The overall sequence converts readily available glycine into a versatile chiral building block, allowing the synthesis of a wide variety of amino acids that are otherwise difficult to access.
Etymology/Origin
The method is named after its inventor, Klaus Schöllkopf, a German organic chemist known for contributions to asymmetric synthesis. “Schöllkopf” is a German surname; the term “method” designates the procedural nature of the synthetic approach.
Characteristics
| Feature | Description |
|---|---|
| Chiral Auxiliary | A bicyclic oxazolidinone derived from glycine; provides steric and electronic control over enolate geometry. |
| Key Reactants | Strong bases (LDA, LiHMDS) for enolate formation; diverse electrophiles for α‑alkylation. |
| Stereocontrol | High diastereoselectivity (typically >90 % de) due to the rigid chiral environment of the auxiliary. |
| Scope | Effective for the synthesis of α‑alkyl, α‑aryl, α‑heteroatom‑substituted amino acids; adaptable to both primary and secondary electrophiles. |
| Limitations | Requires additional steps to install and later remove the auxiliary, which may affect overall atom economy; sensitive to moisture and strong bases. |
| Typical Conditions | Low temperature (−78 °C to 0 °C) for enolate generation; inert atmosphere; polar aprotic solvents such as THF or diethyl ether. |
Related Topics
- Chiral Auxiliaries in Asymmetric Synthesis – Other auxiliaries (e.g., Evans’ oxazolidinones, Oppolzer’s sultam) that function similarly to induce stereochemistry.

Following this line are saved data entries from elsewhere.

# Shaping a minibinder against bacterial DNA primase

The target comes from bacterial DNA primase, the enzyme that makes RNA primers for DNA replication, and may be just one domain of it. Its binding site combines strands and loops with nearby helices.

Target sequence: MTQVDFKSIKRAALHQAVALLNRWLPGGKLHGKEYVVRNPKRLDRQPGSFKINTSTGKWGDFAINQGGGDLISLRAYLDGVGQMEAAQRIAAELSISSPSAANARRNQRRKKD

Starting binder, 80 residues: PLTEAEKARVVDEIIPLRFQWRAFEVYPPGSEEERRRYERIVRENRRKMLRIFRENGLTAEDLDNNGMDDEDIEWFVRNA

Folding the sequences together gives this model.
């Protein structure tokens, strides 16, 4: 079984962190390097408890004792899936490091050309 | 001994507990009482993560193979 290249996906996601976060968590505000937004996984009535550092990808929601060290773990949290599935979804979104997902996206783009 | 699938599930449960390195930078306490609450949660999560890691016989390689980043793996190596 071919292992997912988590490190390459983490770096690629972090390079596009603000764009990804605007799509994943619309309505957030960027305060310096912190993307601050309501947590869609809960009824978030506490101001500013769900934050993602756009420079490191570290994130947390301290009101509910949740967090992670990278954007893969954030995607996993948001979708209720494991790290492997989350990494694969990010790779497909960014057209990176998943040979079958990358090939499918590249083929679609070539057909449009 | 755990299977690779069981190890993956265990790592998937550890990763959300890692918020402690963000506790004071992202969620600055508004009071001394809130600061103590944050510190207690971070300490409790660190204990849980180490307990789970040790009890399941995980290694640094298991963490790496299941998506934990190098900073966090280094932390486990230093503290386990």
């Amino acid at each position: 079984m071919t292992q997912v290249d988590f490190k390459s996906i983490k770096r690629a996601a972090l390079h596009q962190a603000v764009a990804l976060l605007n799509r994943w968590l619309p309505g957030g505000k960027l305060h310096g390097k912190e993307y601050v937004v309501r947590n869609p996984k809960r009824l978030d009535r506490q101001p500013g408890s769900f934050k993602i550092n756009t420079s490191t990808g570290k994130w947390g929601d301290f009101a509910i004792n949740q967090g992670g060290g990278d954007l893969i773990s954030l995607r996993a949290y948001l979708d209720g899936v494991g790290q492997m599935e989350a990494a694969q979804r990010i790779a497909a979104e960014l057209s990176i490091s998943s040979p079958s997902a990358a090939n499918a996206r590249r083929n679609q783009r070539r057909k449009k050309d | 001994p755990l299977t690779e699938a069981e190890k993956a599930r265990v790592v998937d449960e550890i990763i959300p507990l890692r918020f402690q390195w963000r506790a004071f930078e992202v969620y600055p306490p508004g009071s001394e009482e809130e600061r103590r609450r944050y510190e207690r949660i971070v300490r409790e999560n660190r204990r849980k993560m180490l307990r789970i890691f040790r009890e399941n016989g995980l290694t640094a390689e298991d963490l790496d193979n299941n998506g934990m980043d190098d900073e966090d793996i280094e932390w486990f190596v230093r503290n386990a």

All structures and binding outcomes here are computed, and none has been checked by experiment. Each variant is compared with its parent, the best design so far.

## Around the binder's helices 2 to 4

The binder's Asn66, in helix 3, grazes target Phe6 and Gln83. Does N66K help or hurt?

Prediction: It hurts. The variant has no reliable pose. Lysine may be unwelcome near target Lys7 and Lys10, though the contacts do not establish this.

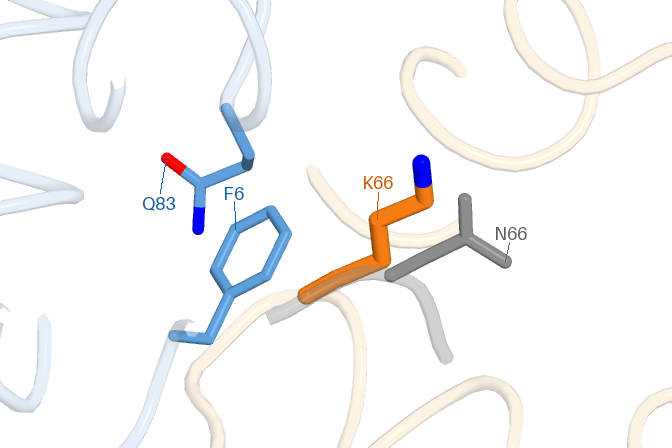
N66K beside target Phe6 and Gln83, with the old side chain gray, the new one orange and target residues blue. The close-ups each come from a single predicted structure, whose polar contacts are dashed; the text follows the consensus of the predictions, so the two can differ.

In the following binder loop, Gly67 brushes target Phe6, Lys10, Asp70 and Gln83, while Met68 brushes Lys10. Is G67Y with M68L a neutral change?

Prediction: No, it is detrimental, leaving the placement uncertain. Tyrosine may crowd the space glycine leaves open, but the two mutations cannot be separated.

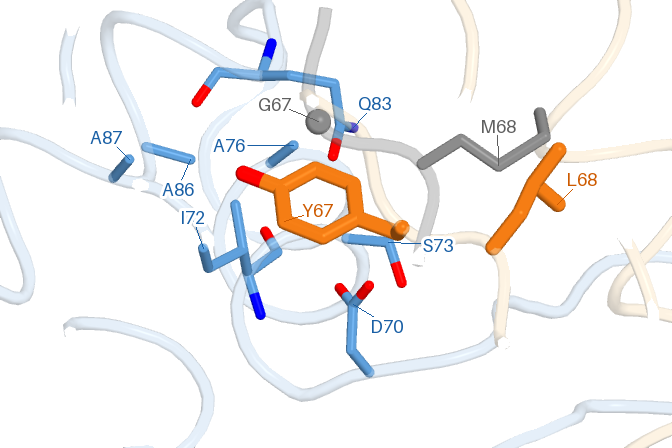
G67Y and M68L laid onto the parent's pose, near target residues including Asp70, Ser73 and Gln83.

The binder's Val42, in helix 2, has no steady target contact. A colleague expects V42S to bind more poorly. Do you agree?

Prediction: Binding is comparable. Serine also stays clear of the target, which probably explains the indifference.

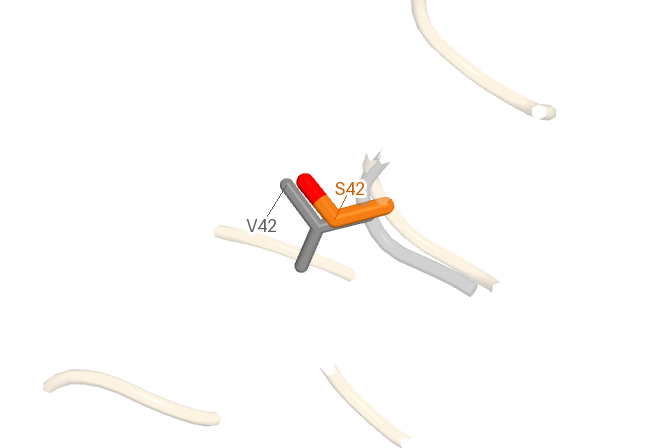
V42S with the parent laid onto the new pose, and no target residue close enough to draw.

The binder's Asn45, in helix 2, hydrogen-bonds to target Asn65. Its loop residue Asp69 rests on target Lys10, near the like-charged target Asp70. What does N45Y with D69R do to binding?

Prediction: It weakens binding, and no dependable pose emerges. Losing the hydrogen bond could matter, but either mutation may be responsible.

- Ellman’s Sulfinamide Method – An alternative protocol for asymmetric synthesis of amines and amino acids using a chiral sulfinyl auxiliary.
- Strecker Synthesis – Classical route to α‑amino acids, providing a contrast in terms of stereochemical control.
- Asymmetric Alkylation of Enolates – General strategies for introducing chiral centers via enolate chemistry.
- Non‑Proteinogenic Amino Acids – Amino acids not encoded by the genetic code, many of which are accessed through the Schöllkopf method.